25.10.1885 - In Meiningen wird Johannes Brahms´ 4. Sinfonie uraufgeführt...
...was ich (vor 2, 3 Jahren) mal zum Anlass genommen hatte, "Brahms" + "Meiningen" in die Suchmaschine einzugeben . . .
°° Die dritte Sonate für Violine ((op.108; 1889)) ist "seinem Freunde Hans v. Bülow" gewidmet. B. war dem einzig genialen Manne durch eine Einladung nach M. näher getreten, die ihm...1891 zugegangen war... Seit jenem Jahr kam B. fast alljährlich nach M., ein stets willkommener Gast...eines der...kunstverständigsten deutschen Fürsten... Der G e s a n g d e r P a r z e n ((op.89; 1883)) aus Goethes Iphigenie (ist diesem) gewidmet...
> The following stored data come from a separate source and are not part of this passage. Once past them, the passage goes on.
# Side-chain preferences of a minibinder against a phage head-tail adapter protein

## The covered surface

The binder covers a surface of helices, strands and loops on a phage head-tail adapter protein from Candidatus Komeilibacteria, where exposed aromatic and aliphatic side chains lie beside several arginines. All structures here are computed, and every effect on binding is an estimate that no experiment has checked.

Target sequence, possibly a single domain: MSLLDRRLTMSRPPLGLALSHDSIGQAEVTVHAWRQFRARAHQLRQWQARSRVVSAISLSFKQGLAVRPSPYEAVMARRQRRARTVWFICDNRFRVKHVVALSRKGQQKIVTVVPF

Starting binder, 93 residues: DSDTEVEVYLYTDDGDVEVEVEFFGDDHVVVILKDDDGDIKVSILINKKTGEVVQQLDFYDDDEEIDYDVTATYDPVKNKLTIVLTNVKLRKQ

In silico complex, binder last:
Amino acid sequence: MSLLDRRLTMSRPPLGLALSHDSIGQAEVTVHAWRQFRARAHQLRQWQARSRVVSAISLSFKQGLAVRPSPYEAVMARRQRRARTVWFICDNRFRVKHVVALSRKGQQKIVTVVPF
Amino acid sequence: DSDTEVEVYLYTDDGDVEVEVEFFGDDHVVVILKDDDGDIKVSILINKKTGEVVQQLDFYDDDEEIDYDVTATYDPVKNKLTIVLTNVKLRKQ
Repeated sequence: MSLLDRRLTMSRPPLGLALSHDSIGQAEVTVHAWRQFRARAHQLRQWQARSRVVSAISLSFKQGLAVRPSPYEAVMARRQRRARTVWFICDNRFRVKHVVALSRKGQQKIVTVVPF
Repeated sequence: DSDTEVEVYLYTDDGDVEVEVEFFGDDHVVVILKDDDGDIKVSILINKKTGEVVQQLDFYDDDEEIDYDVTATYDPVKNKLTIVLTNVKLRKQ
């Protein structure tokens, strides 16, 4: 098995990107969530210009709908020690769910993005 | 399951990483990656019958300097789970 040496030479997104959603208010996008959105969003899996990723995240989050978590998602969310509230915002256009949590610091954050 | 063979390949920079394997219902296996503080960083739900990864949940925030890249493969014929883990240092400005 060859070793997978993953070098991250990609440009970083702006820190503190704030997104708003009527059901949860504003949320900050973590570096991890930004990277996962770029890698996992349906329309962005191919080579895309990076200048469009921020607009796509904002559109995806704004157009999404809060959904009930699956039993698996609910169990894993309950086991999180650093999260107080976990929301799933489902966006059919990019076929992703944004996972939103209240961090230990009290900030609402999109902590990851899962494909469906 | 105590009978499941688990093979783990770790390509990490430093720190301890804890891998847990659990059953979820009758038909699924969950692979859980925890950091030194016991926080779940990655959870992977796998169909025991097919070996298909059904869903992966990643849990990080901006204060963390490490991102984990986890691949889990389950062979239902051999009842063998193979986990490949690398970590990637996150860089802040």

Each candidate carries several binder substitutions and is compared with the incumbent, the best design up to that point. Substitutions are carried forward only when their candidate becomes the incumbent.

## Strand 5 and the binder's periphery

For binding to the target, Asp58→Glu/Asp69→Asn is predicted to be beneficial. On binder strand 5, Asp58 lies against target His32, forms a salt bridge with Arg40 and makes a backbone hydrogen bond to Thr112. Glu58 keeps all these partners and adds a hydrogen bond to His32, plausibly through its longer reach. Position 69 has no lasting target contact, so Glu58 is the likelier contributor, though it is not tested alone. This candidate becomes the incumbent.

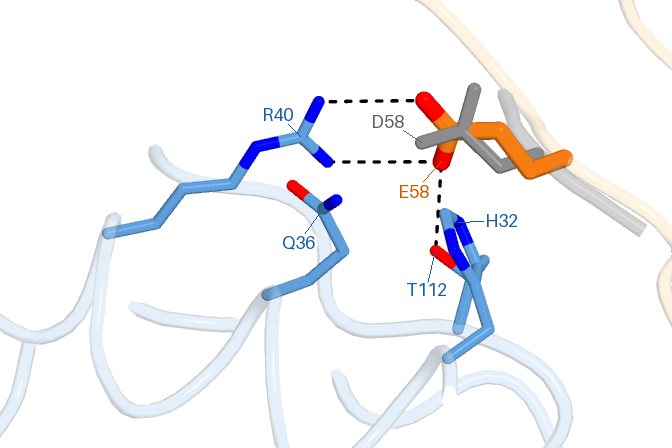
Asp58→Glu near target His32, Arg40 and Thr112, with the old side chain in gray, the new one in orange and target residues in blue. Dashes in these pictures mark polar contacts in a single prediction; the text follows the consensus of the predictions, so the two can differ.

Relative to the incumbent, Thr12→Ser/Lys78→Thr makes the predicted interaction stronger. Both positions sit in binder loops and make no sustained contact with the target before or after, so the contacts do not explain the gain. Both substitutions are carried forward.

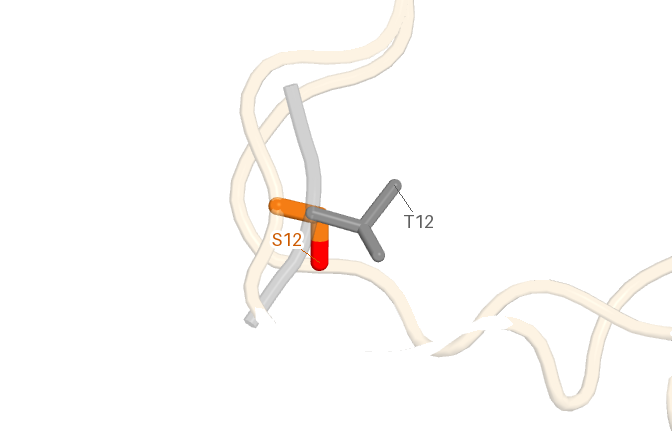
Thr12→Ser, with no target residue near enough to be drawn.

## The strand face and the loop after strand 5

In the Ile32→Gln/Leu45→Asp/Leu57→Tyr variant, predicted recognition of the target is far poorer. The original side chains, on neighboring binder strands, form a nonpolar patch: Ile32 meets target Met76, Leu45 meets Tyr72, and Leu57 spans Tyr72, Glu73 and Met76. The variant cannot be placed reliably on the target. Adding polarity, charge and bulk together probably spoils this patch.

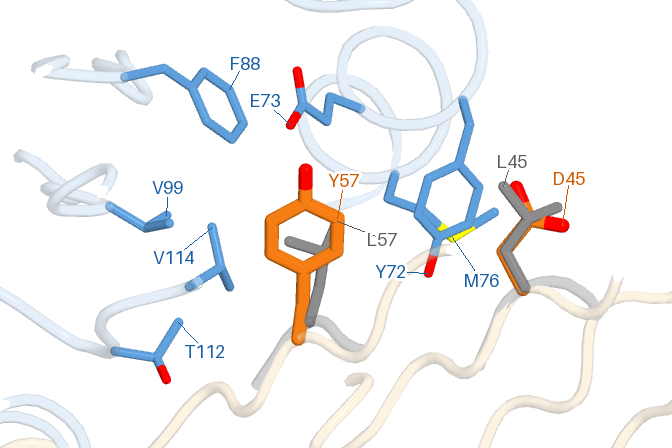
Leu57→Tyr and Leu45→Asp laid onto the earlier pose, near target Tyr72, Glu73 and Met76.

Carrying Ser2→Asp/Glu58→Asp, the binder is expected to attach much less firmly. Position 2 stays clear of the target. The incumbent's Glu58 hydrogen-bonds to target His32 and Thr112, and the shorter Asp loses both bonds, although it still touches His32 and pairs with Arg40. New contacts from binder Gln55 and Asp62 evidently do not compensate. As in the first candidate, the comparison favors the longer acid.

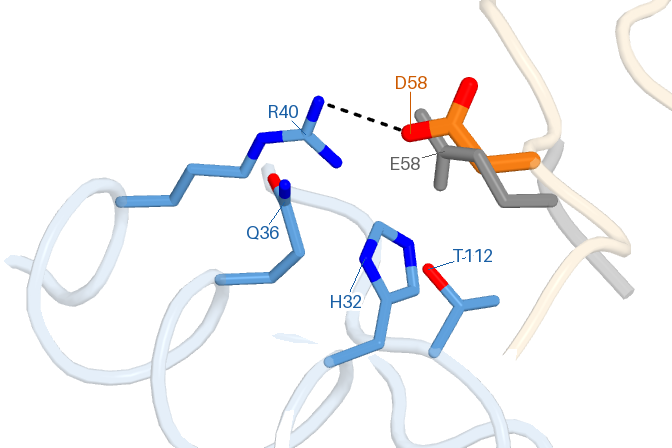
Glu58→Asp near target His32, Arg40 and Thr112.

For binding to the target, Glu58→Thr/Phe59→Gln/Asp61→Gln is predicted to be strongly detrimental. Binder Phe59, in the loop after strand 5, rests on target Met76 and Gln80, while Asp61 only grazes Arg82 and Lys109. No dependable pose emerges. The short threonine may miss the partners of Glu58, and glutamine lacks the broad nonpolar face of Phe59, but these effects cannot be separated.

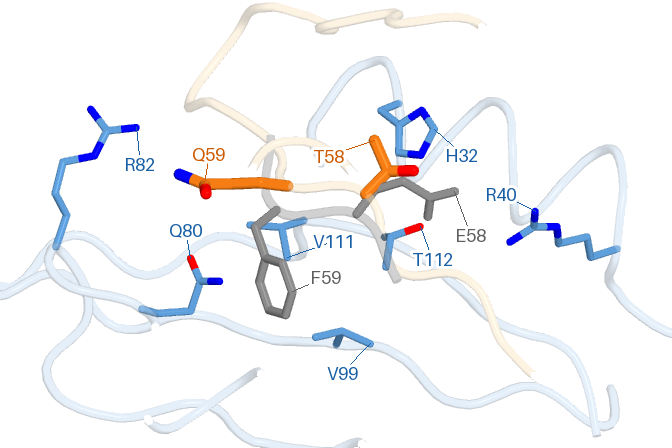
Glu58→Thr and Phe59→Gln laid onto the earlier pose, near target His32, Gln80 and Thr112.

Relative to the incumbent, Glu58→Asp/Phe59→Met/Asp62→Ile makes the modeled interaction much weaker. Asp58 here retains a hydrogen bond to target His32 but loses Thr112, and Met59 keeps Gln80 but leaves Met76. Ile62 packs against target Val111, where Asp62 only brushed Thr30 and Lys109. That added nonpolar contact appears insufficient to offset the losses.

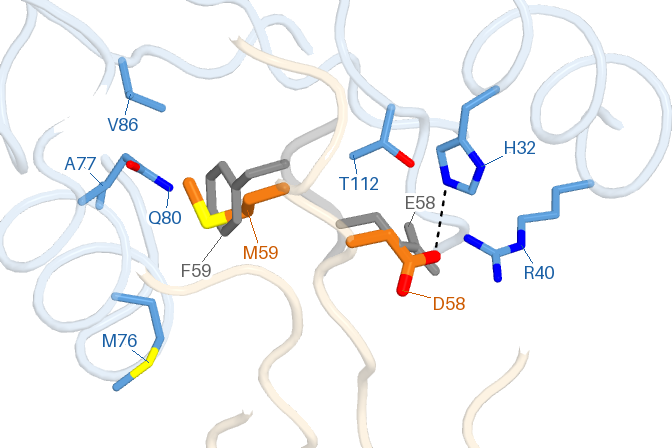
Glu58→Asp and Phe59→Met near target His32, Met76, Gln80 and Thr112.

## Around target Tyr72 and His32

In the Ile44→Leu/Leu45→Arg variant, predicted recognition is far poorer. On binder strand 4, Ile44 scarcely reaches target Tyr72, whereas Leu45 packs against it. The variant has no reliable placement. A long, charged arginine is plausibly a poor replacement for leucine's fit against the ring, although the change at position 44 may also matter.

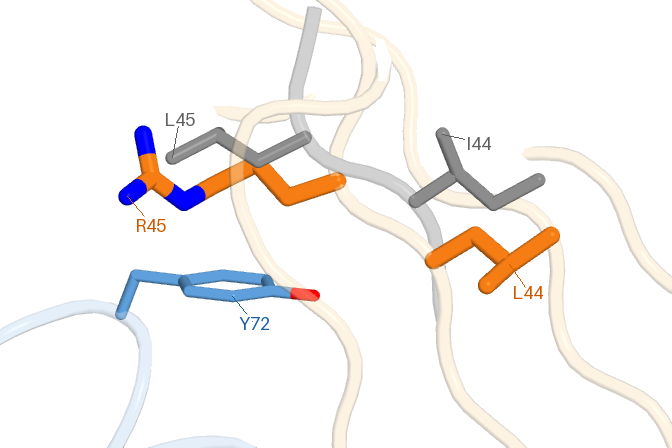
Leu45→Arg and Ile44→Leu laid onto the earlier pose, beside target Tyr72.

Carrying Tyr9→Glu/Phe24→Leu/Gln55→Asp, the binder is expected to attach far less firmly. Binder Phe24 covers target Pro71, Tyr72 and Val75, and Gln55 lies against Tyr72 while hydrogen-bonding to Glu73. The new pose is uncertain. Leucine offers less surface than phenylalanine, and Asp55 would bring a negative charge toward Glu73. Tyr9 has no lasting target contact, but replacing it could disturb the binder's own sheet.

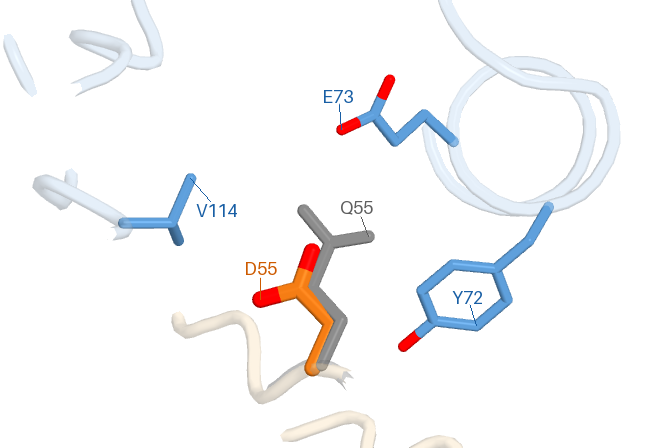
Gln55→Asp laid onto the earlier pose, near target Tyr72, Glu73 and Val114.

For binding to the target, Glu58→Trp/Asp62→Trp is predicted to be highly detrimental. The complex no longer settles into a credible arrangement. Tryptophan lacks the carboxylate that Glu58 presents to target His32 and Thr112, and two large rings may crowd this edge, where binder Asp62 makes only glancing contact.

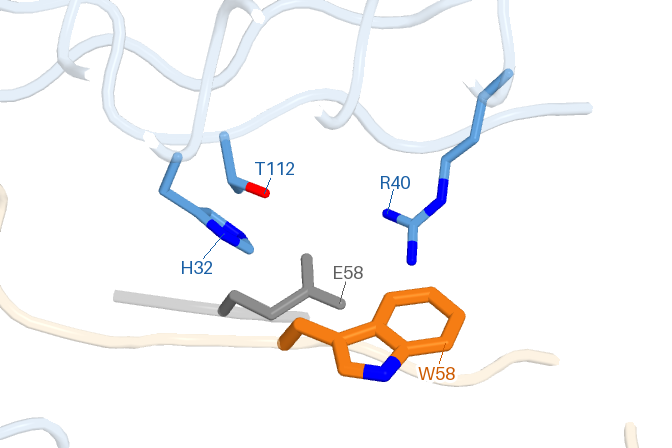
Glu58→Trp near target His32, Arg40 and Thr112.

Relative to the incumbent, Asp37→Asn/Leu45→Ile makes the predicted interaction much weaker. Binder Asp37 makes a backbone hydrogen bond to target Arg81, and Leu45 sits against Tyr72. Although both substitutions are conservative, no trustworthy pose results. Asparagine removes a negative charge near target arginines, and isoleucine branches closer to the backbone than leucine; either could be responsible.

°° Wie wohl sich B. am Hofe des Herzogs fühlte, hat in geradezu bezaubernder Weise J. V. Widmann...geschildert...: "Seine Aufgeräumtheit und seelische Heiterkeit kannte in M. keine Grenzen, und, da die hohen Herrschaften daselbst wohl bemerkten und ihrerseits glücklich waren, einem solchen Meister frohe Stunden zu bereiten, war über diese Meininger Tage ein Sonnenschein ausgegossen..." Von M. ging dann auch die grosse B.-Propaganda aus, die nunmehr Bülow in Scene setzte... B` Klavierkonzerte, seine Symphonien, die Ouvertüren nebst den Haydn-Variationen bildeten den eisernen Bestand des Concertrepertoires Bülows und seiner "Meininger".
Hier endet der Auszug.